Microsoft's MLOps repo is mostly a signpost now
A collection of links and best-practice descriptions for Azure ML workflows, with the actual code moved elsewhere.

What it does This repository collects Microsoft’s guidance on operationalizing machine learning workflows using Azure Machine Learning, Azure DevOps, and GitHub. It describes CI/CD patterns for training, evaluating, registering, and deploying models to ACI or AKS with gated releases. The actual runnable examples live in separate repositories.
The interesting bit The README opens with a 2023 update redirecting readers to newer resources, including the MLOps (v2) Solution Accelerator. What’s left here is essentially an annotated bibliography of MLOps patterns—useful as a conceptual map, but not a starting point for code.
Key highlights
- Describes full ML lifecycle: train → evaluate → register → deploy with manual approval gates
- Covers Azure-specific tooling: Azure ML CLI, DevOps ML extension, Event Grid triggers for retraining
- Explicitly notes that examples are “community supported and are not guaranteed to be up-to-date”
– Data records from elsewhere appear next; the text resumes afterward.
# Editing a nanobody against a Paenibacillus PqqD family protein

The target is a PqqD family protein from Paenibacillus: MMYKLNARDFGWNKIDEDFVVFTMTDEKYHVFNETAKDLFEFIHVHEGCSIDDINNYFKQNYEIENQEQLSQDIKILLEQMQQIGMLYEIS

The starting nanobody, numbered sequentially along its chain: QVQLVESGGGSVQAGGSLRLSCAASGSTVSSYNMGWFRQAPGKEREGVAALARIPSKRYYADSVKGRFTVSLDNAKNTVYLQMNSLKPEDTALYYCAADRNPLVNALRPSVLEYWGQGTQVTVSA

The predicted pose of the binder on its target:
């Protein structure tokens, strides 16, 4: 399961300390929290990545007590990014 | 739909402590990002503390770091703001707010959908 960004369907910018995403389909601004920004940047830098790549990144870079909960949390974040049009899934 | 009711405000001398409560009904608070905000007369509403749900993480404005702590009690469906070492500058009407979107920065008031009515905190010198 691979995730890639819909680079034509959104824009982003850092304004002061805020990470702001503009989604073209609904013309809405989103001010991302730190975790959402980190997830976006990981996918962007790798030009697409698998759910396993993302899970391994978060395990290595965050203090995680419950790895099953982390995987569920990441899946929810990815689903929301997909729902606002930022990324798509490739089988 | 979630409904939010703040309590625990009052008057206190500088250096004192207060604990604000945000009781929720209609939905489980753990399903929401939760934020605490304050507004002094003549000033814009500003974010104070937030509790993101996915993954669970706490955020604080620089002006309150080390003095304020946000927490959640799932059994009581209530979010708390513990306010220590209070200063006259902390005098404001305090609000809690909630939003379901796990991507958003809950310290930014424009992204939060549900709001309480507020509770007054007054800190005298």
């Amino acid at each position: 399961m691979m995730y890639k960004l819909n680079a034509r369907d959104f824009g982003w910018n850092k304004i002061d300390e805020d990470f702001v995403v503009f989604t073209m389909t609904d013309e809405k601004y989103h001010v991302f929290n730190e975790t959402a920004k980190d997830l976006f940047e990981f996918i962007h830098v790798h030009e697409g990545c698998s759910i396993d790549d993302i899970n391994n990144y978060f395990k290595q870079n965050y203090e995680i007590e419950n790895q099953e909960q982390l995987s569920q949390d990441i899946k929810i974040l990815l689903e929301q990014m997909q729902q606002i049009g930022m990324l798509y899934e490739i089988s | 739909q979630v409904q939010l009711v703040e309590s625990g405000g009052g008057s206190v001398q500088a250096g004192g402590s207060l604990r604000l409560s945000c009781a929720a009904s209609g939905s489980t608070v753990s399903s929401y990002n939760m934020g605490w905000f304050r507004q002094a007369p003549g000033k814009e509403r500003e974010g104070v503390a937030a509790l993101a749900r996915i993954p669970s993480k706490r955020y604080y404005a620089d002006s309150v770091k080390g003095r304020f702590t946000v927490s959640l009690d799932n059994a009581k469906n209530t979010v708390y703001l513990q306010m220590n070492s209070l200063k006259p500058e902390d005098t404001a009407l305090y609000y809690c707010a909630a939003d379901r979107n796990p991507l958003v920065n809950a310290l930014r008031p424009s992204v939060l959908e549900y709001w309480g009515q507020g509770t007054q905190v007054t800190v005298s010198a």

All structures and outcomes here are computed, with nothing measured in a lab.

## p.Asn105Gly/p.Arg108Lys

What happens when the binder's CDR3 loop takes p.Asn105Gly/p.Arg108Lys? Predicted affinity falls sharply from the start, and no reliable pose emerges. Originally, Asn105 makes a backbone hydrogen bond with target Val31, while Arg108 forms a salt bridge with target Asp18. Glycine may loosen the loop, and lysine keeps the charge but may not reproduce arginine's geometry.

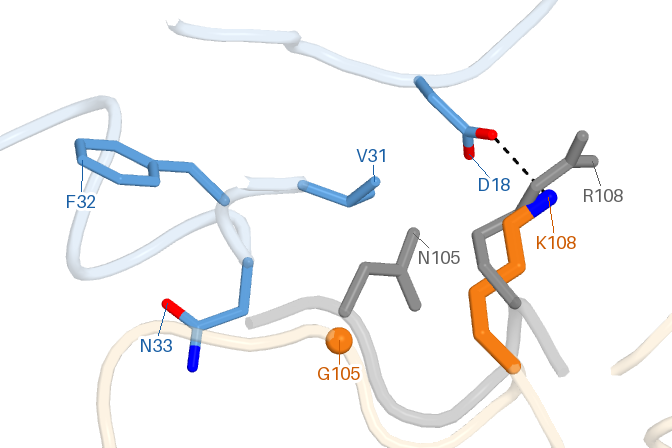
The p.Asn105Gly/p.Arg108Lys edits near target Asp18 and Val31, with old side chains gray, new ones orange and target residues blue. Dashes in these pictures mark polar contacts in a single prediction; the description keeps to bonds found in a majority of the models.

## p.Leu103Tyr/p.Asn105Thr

- Distinguishes MLOps from DevOps: data versioning, model decay, and audit trails for regulatory compliance
- Links to ~15 related repos for specific scenarios (Databricks, NLP, recommender systems, etc.)
Caveats
- No code in this repository itself; it’s a meta-collection of links and documentation
- The 2023 update suggests active development has shifted to mlops-v2
- Build status badge and some links reference
masterbranch, suggesting maintenance may be uneven
Verdict Worth a skim if you’re planning Azure ML infrastructure and want the conceptual landscape. Skip it if you need working code today—head to MLOpsPython or the v2 accelerator instead.